人類最為害怕的就是未知的事物。他一生見過無數窮兇惡極的罪犯,卻從來沒聽過孩童殺戮之事。這對他的人生觀都產生了撼動,內心的恐懼都在表象揮發出來。
“你...說的可否屬實?”
聽到周揚帆發顫的嗓音,易詩輝瞬時意識到許子殿計謀得逞了。他努力克制自己笑容,裝作一本正經的模樣說:“千真萬確。”
周揚帆聽聞后再也不敢直視許子殿的面容了。本來他看許子殿如同人畜無害的小翠兔一般;現在猶如綠發惡煞。
片刻后,易詩輝給許子殿遞了個眼神之后,就匆匆離去,不再久留。
周揚帆小心翼翼地解了幾人的麻繩,一瘸一拐地帶領幾人到達了十五區工地,一路無話,他好像被嚇出來點心病,與剛才訓斥打罵的形象截然不同。
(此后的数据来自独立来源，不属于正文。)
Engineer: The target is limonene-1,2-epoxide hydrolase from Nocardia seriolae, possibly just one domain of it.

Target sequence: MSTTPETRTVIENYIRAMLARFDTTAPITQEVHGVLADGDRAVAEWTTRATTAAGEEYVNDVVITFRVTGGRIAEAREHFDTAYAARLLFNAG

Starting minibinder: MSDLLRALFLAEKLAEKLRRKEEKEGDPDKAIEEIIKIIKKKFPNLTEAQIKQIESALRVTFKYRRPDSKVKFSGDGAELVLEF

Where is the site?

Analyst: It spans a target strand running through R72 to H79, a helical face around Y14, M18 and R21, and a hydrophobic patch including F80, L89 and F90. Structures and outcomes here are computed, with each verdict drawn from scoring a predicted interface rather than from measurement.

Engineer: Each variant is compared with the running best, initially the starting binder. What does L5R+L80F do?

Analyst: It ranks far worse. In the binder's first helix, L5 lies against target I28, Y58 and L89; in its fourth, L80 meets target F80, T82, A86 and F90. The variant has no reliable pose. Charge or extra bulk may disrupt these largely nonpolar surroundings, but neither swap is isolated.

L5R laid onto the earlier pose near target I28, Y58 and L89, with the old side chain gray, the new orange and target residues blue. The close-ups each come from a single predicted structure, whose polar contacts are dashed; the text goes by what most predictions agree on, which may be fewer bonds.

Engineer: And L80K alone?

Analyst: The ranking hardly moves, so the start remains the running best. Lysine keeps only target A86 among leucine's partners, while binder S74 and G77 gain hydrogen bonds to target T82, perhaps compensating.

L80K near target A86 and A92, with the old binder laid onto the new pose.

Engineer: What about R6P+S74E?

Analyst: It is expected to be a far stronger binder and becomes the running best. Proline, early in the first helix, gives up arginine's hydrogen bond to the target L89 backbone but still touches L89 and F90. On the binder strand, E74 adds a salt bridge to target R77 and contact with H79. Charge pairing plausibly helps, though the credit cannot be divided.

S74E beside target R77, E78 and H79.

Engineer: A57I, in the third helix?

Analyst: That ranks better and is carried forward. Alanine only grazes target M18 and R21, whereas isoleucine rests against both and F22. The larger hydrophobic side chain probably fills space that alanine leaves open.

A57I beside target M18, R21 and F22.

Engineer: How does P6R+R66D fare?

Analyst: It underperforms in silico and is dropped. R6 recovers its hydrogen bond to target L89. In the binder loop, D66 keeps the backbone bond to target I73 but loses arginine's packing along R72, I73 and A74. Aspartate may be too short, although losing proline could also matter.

“你們的工作地點就在這了,定量規定在坑洞中央的勤務表那里,如果額外完成目標,有額外的加餐。”
五人聞之毫不理睬,盡然裝作一副痞樣,那周揚帆更是膽顫三分,也沒得到回答就轉身離去,嘴里不停嘀咕著:“這世道究竟是怎么了?真他娘的恐怖。”
看著他身影漸行漸遠,五人才恢復了原本的神情。花慕云連聲抱怨道:“當演員真累。”
余下幾人哄笑不止,氣氛與這寡郁的坑洞格格不入。
許子殿逐漸收起笑聲,輕聲低語道:“我們還是低調為妙,不能過度張揚,在采礦的同時搜尋少殿身影,我們先工作一天觀察一下作息日程。”
幾人笑聲也隨之消失,交頭接耳道:“沒問題。”
正當幾人研究的熱火朝天之時,左后方出現了異樣。
本來辛苦勞作的十四區十人竟突然放下手中鐵鎬,排排羅列,居然硬生生讓出一條路徑,向遠方眺去,其他區域人員也都如此,毫無例外。
彷佛朝中盛會,專讓出一條圣路,為皇帝專用,兩邊大臣俯首作揖,氣派十足。不過此處走來的是一個虎背熊腰身高一丈的男子,并非當今圣上。
他氣宇軒昂,身上數道刀疤,面目不善,像極了十惡不赦的大罪人。步履凝重,每一足都像有千斤頂墜地之威能,大地動搖。
羅列兩旁的囚犯,蓬發在風中搖曳,腰桿卻站的筆直,臉色難堪,冷汗亂淌。幾乎都在畏懼這那如山一般的存在。
此人名叫李虎,主礦區暗下一把手,年輕時受用于軍方,因脾氣乍陰乍晴,喜怒無常。經常不分敵我,任意殺戮,最后被判至于此,采礦終身。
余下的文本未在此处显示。